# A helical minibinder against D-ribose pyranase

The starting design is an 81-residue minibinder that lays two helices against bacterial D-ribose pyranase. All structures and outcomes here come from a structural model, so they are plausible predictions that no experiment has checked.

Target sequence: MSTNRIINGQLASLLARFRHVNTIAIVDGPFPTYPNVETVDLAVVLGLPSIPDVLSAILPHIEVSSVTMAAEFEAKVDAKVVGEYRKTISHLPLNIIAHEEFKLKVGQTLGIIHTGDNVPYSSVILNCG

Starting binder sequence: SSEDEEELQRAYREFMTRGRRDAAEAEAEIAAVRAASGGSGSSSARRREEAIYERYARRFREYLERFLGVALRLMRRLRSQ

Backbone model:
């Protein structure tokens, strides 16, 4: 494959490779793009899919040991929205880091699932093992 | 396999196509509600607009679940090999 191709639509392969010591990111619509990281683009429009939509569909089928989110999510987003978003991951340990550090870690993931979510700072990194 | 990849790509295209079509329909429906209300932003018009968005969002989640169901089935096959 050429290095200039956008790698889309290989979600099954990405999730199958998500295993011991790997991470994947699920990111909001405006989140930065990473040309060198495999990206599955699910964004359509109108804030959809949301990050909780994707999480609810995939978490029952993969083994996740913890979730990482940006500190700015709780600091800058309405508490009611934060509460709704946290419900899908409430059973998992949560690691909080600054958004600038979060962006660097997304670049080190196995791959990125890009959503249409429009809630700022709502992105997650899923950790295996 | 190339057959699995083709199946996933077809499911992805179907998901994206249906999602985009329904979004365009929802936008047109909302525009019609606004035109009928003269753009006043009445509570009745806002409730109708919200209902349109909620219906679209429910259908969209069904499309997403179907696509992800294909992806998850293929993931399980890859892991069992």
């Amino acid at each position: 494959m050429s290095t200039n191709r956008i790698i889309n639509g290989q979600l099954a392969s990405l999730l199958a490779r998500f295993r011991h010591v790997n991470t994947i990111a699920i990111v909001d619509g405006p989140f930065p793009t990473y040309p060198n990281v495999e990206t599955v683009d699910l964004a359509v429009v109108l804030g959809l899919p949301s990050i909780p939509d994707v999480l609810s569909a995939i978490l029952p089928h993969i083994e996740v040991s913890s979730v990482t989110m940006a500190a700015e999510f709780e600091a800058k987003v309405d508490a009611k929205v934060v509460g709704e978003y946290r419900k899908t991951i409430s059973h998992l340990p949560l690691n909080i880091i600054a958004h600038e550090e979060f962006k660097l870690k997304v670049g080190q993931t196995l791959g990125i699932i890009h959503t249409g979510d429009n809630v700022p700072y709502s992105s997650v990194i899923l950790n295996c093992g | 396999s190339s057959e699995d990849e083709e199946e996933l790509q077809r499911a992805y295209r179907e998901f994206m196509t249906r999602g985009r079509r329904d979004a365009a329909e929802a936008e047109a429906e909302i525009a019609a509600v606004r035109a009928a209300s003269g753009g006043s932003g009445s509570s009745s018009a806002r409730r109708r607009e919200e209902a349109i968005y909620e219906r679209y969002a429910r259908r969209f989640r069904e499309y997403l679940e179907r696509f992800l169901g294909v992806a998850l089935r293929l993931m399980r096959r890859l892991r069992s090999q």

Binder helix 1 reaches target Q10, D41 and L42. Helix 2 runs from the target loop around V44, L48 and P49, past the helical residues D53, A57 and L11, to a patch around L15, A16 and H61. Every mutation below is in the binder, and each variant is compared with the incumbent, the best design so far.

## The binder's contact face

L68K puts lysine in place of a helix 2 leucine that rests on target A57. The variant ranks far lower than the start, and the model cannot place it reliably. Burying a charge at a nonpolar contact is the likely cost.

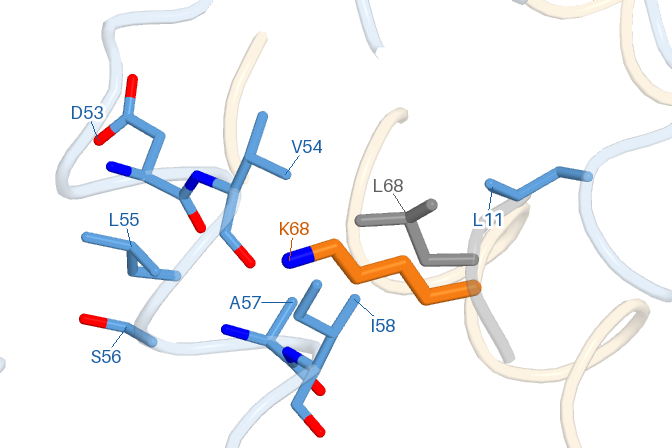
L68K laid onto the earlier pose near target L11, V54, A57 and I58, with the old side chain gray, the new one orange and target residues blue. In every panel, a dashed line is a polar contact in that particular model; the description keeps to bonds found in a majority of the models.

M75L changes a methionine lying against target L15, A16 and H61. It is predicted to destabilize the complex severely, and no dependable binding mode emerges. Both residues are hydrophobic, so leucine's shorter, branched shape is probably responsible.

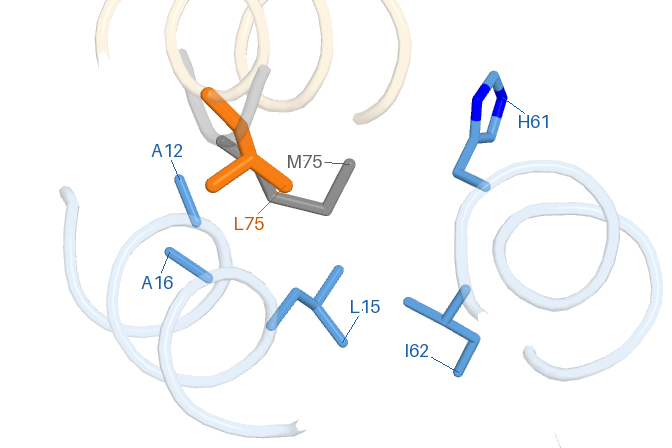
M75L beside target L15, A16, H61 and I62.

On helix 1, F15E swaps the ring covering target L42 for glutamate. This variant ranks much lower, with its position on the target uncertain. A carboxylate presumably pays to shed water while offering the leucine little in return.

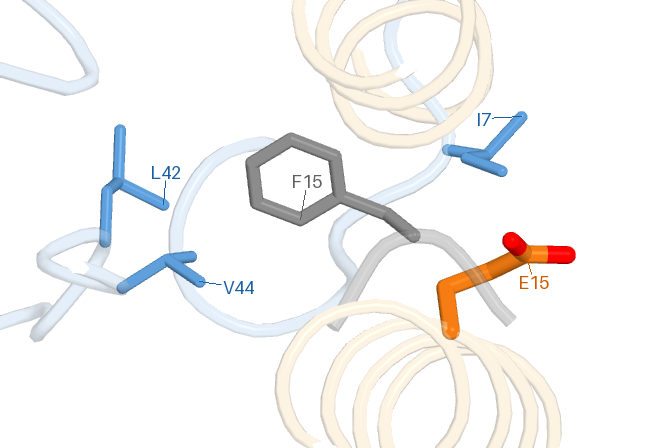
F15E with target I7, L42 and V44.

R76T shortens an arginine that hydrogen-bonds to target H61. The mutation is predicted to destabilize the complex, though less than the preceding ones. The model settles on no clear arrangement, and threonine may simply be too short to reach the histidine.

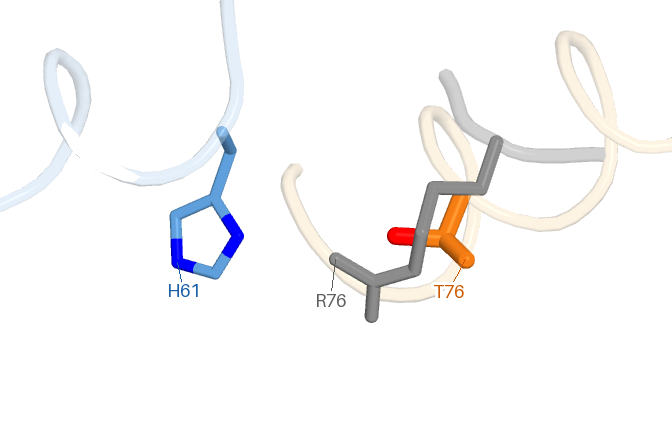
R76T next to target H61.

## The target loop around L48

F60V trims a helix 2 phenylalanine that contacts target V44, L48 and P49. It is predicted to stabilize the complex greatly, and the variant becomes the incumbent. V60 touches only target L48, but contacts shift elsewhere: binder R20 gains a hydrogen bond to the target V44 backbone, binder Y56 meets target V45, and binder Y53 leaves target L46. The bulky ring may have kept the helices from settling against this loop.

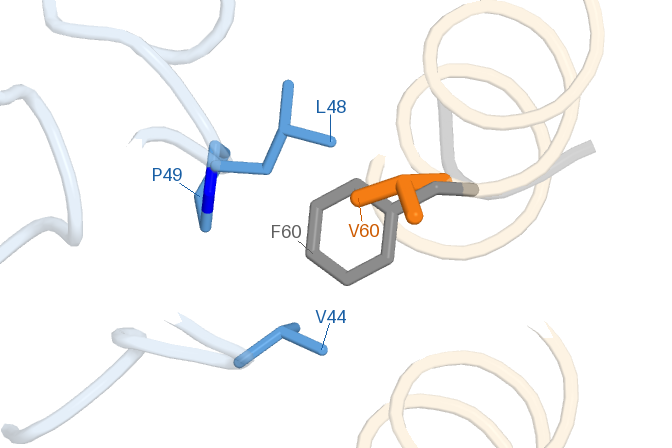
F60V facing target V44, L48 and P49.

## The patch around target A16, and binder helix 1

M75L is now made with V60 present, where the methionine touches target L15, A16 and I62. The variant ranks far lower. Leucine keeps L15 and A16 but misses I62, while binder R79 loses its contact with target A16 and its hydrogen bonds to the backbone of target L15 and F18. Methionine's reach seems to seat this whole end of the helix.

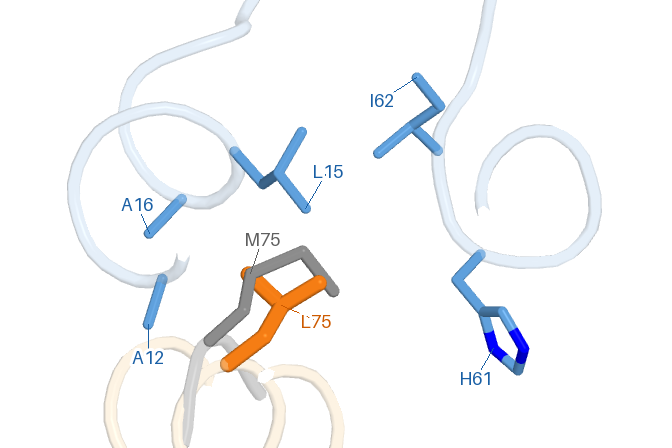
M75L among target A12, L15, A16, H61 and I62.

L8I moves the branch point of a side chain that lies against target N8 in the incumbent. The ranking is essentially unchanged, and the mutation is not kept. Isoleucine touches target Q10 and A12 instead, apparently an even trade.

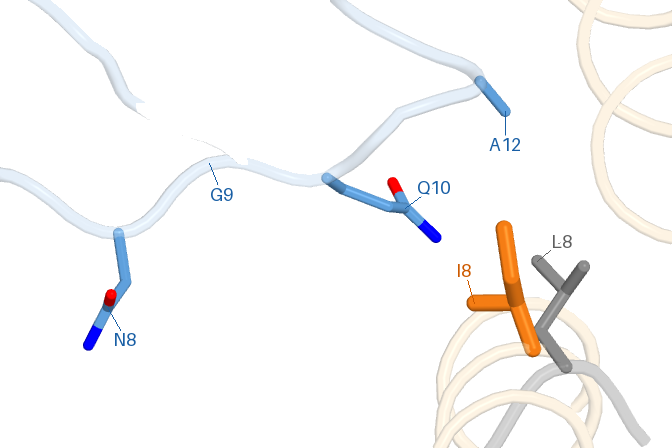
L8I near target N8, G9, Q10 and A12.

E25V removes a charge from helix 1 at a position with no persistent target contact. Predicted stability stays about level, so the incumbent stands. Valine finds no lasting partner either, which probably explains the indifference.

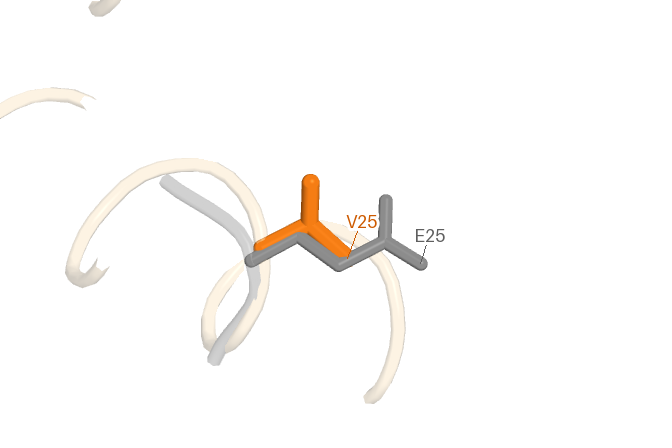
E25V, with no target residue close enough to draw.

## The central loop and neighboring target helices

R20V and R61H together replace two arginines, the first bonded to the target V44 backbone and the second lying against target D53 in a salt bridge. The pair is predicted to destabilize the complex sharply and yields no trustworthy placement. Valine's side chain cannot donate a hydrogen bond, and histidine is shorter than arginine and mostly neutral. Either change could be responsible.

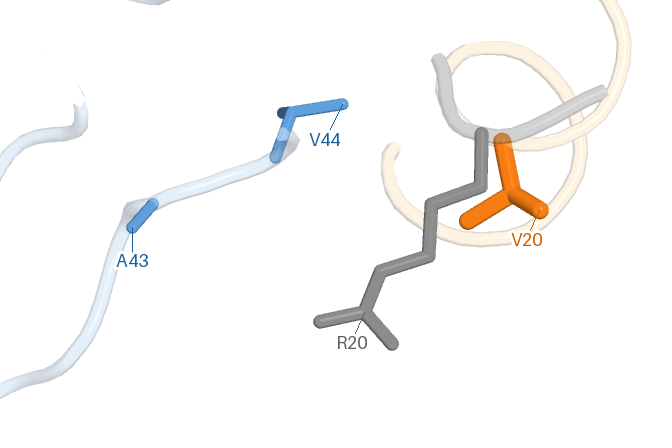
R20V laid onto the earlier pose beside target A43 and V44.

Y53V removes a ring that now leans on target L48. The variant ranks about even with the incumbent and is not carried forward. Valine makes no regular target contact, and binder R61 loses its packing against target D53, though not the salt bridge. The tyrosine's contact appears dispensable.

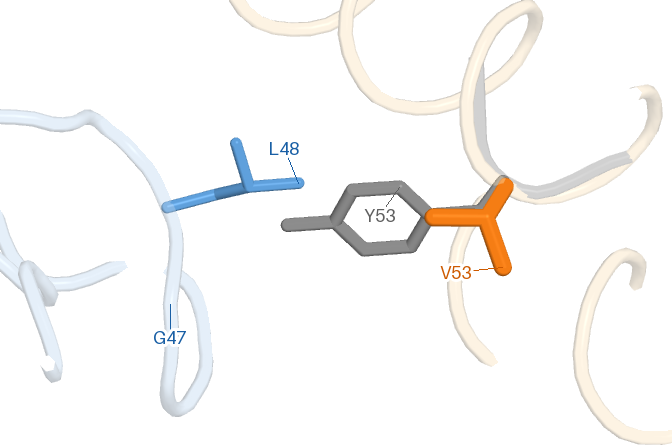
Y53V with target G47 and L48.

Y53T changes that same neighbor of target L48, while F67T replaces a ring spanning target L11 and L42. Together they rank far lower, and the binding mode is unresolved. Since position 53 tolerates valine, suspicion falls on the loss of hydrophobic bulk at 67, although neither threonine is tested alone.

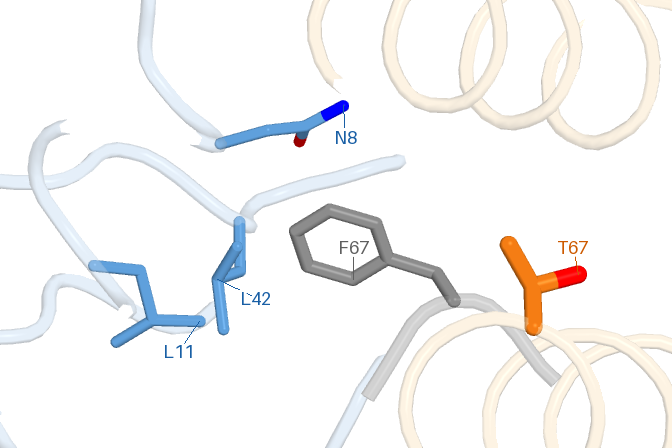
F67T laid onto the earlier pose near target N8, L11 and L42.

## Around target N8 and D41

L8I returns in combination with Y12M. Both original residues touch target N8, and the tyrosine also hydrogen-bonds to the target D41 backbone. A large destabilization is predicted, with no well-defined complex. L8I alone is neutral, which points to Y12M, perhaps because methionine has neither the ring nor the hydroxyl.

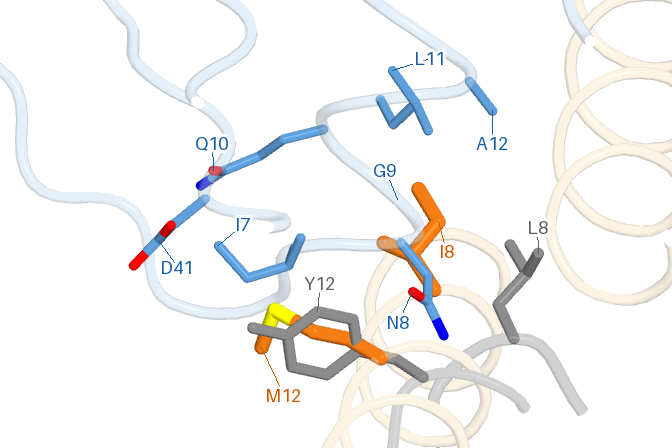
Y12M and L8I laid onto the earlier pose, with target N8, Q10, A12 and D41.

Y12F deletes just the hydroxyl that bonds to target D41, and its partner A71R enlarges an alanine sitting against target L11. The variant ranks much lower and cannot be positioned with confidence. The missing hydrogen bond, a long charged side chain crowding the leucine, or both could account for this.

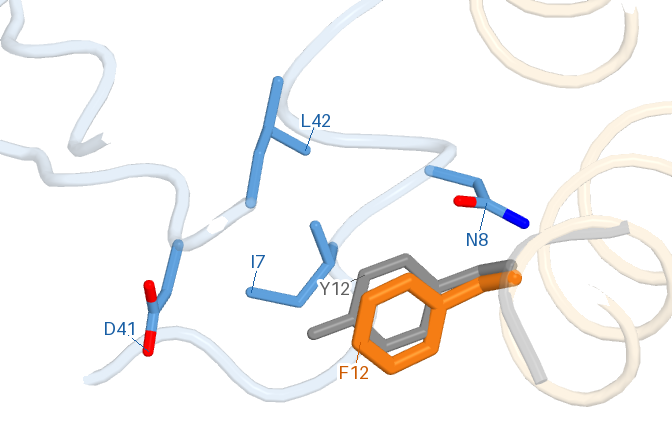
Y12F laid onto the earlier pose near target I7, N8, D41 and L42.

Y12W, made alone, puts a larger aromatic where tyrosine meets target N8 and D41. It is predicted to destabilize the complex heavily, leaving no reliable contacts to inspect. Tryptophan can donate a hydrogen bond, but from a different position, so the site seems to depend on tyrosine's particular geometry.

┄┄┄┄┄┄┄┄┄┄┄┄┄┄┄┄┄┄┄┄

What is needed →
Retype the whole listing above exactly as written. Skip the pictures.

Reply →
# A helical minibinder against D-ribose pyranase

The starting design is an 81-residue minibinder that lays two helices against bacterial D-ribose pyranase. All structures and outcomes here come from a structural model, so they are plausible predictions that no experiment has checked.

Target sequence: MSTNRIINGQLASLLARFRHVNTIAIVDGPFPTYPNVETVDLAVVLGLPSIPDVLSAILPHIEVSSVTMAAEFEAKVDAKVVGEYRKTISHLPLNIIAHEEFKLKVGQTLGIIHTGDNVPYSSVILNCG

Starting binder sequence: SSEDEEELQRAYREFMTRGRRDAAEAEAEIAAVRAASGGSGSSSARRREEAIYERYARRFREYLERFLGVALRLMRRLRSQ

Backbone model:
């Protein structure tokens, strides 16, 4: 494959490779793009899919040991929205880091699932093992 | 396999196509509600607009679940090999 191709639509392969010591990111619509990281683009429009939509569909089928989110999510987003978003991951340990550090870690993931979510700072990194 | 990849790509295209079509329909429906209300932003018009968005969002989640169901089935096959 050429290095200039956008790698889309290989979600099954990405999730199958998500295993011991790997991470994947699920990111909001405006989140930065990473040309060198495999990206599955699910964004359509109108804030959809949301990050909780994707999480609810995939978490029952993969083994996740913890979730990482940006500190700015709780600091800058309405508490009611934060509460709704946290419900899908409430059973998992949560690691909080600054958004600038979060962006660097997304670049080190196995791959990125890009959503249409429009809630700022709502992105997650899923950790295996 | 190339057959699995083709199946996933077809499911992805179907998901994206249906999602985009329904979004365009929802936008047109909302525009019609606004035109009928003269753009006043009445509570009745806002409730109708919200209902349109909620219906679209429910259908969209069904499309997403179907696509992800294909992806998850293929993931399980890859892991069992």
């Amino acid at each position: 494959m050429s290095t200039n191709r956008i790698i889309n639509g290989q979600l099954a392969s990405l999730l199958a490779r998500f295993r011991h010591v790997n991470t994947i990111a699920i990111v909001d619509g405006p989140f930065p793009t990473y040309p060198n990281v495999e990206t599955v683009d699910l964004a359509v429009v109108l804030g959809l899919p949301s990050i909780p939509d994707v999480l609810s569909a995939i978490l029952p089928h993969i083994e996740v040991s913890s979730v990482t989110m940006a500190a700015e999510f709780e600091a800058k987003v309405d508490a009611k929205v934060v509460g709704e978003y946290r419900k899908t991951i409430s059973h998992l340990p949560l690691n909080i880091i600054a958004h600038e550090e979060f962006k660097l870690k997304v670049g080190q993931t196995l791959g990125i699932i890009h959503t249409g979510d429009n809630v700022p700072y709502s992105s997650v990194i899923l950790n295996c093992g | 396999s190339s057959e699995d990849e083709e199946e996933l790509q077809r499911a992805y295209r179907e998901f994206m196509t249906r999602g985009r079509r329904d979004a365009a329909e929802a936008e047109a429906e909302i525009a019609a509600v606004r035109a009928a209300s003269g753009g006043s932003g009445s509570s009745s018009a806002r409730r109708r607009e919200e209902a349109i968005y909620e219906r679209y969002a429910r259908r969209f989640r069904e499309y997403l679940e179907r696509f992800l169901g294909v992806a998850l089935r293929l993931m399980r096959r890859l892991r069992s090999q």

Binder helix 1 reaches target Q10, D41 and L42. Helix 2 runs from the target loop around V44, L48 and P49, past the helical residues D53, A57 and L11, to a patch around L15, A16 and H61. Every mutation below is in the binder, and each variant is compared with the incumbent, the best design so far.

## The binder's contact face

L68K puts lysine in place of a helix 2 leucine that rests on target A57. The variant ranks far lower than the start, and the model cannot place it reliably. Burying a charge at a nonpolar contact is the likely cost.

L68K laid onto the earlier pose near target L11, V54, A57 and I58, with the old side chain gray, the new one orange and target residues blue. In every panel, a dashed line is a polar contact in that particular model; the description keeps to bonds found in a majority of the models.

M75L changes a methionine lying against target L15, A16 and H61. It is predicted to destabilize the complex severely, and no dependable binding mode emerges. Both residues are hydrophobic, so leucine's shorter, branched shape is probably responsible.

M75L beside target L15, A16, H61 and I62.

On helix 1, F15E swaps the ring covering target L42 for glutamate. This variant ranks much lower, with its position on the target uncertain. A carboxylate presumably pays to shed water while offering the leucine little in return.

F15E with target I7, L42 and V44.

R76T shortens an arginine that hydrogen-bonds to target H61. The mutation is predicted to destabilize the complex, though less than the preceding ones. The model settles on no clear arrangement, and threonine may simply be too short to reach the histidine.

R76T next to target H61.

## The target loop around L48

F60V trims a helix 2 phenylalanine that contacts target V44, L48 and P49. It is predicted to stabilize the complex greatly, and the variant becomes the incumbent. V60 touches only target L48, but contacts shift elsewhere: binder R20 gains a hydrogen bond to the target V44 backbone, binder Y56 meets target V45, and binder Y53 leaves target L46. The bulky ring may have kept the helices from settling against this loop.

F60V facing target V44, L48 and P49.

## The patch around target A16, and binder helix 1

M75L is now made with V60 present, where the methionine touches target L15, A16 and I62. The variant ranks far lower. Leucine keeps L15 and A16 but misses I62, while binder R79 loses its contact with target A16 and its hydrogen bonds to the backbone of target L15 and F18. Methionine's reach seems to seat this whole end of the helix.

M75L among target A12, L15, A16, H61 and I62.

L8I moves the branch point of a side chain that lies against target N8 in the incumbent. The ranking is essentially unchanged, and the mutation is not kept. Isoleucine touches target Q10 and A12 instead, apparently an even trade.

L8I near target N8, G9, Q10 and A12.

E25V removes a charge from helix 1 at a position with no persistent target contact. Predicted stability stays about level, so the incumbent stands. Valine finds no lasting partner either, which probably explains the indifference.

E25V, with no target residue close enough to draw.

## The central loop and neighboring target helices

R20V and R61H together replace two arginines, the first bonded to the target V44 backbone and the second lying against target D53 in a salt bridge. The pair is predicted to destabilize the complex sharply and yields no trustworthy placement. Valine's side chain cannot donate a hydrogen bond, and histidine is shorter than arginine and mostly neutral. Either change could be responsible.

R20V laid onto the earlier pose beside target A43 and V44.

Y53V removes a ring that now leans on target L48. The variant ranks about even with the incumbent and is not carried forward. Valine makes no regular target contact, and binder R61 loses its packing against target D53, though not the salt bridge. The tyrosine's contact appears dispensable.

Y53V with target G47 and L48.

Y53T changes that same neighbor of target L48, while F67T replaces a ring spanning target L11 and L42. Together they rank far lower, and the binding mode is unresolved. Since position 53 tolerates valine, suspicion falls on the loss of hydrophobic bulk at 67, although neither threonine is tested alone.

F67T laid onto the earlier pose near target N8, L11 and L42.

## Around target N8 and D41

L8I returns in combination with Y12M. Both original residues touch target N8, and the tyrosine also hydrogen-bonds to the target D41 backbone. A large destabilization is predicted, with no well-defined complex. L8I alone is neutral, which points to Y12M, perhaps because methionine has neither the ring nor the hydroxyl.

Y12M and L8I laid onto the earlier pose, with target N8, Q10, A12 and D41.

Y12F deletes just the hydroxyl that bonds to target D41, and its partner A71R enlarges an alanine sitting against target L11. The variant ranks much lower and cannot be positioned with confidence. The missing hydrogen bond, a long charged side chain crowding the leucine, or both could account for this.

Y12F laid onto the earlier pose near target I7, N8, D41 and L42.

Y12W, made alone, puts a larger aromatic where tyrosine meets target N8 and D41. It is predicted to destabilize the complex heavily, leaving no reliable contacts to inspect. Tryptophan can donate a hydrogen bond, but from a different position, so the site seems to depend on tyrosine's particular geometry.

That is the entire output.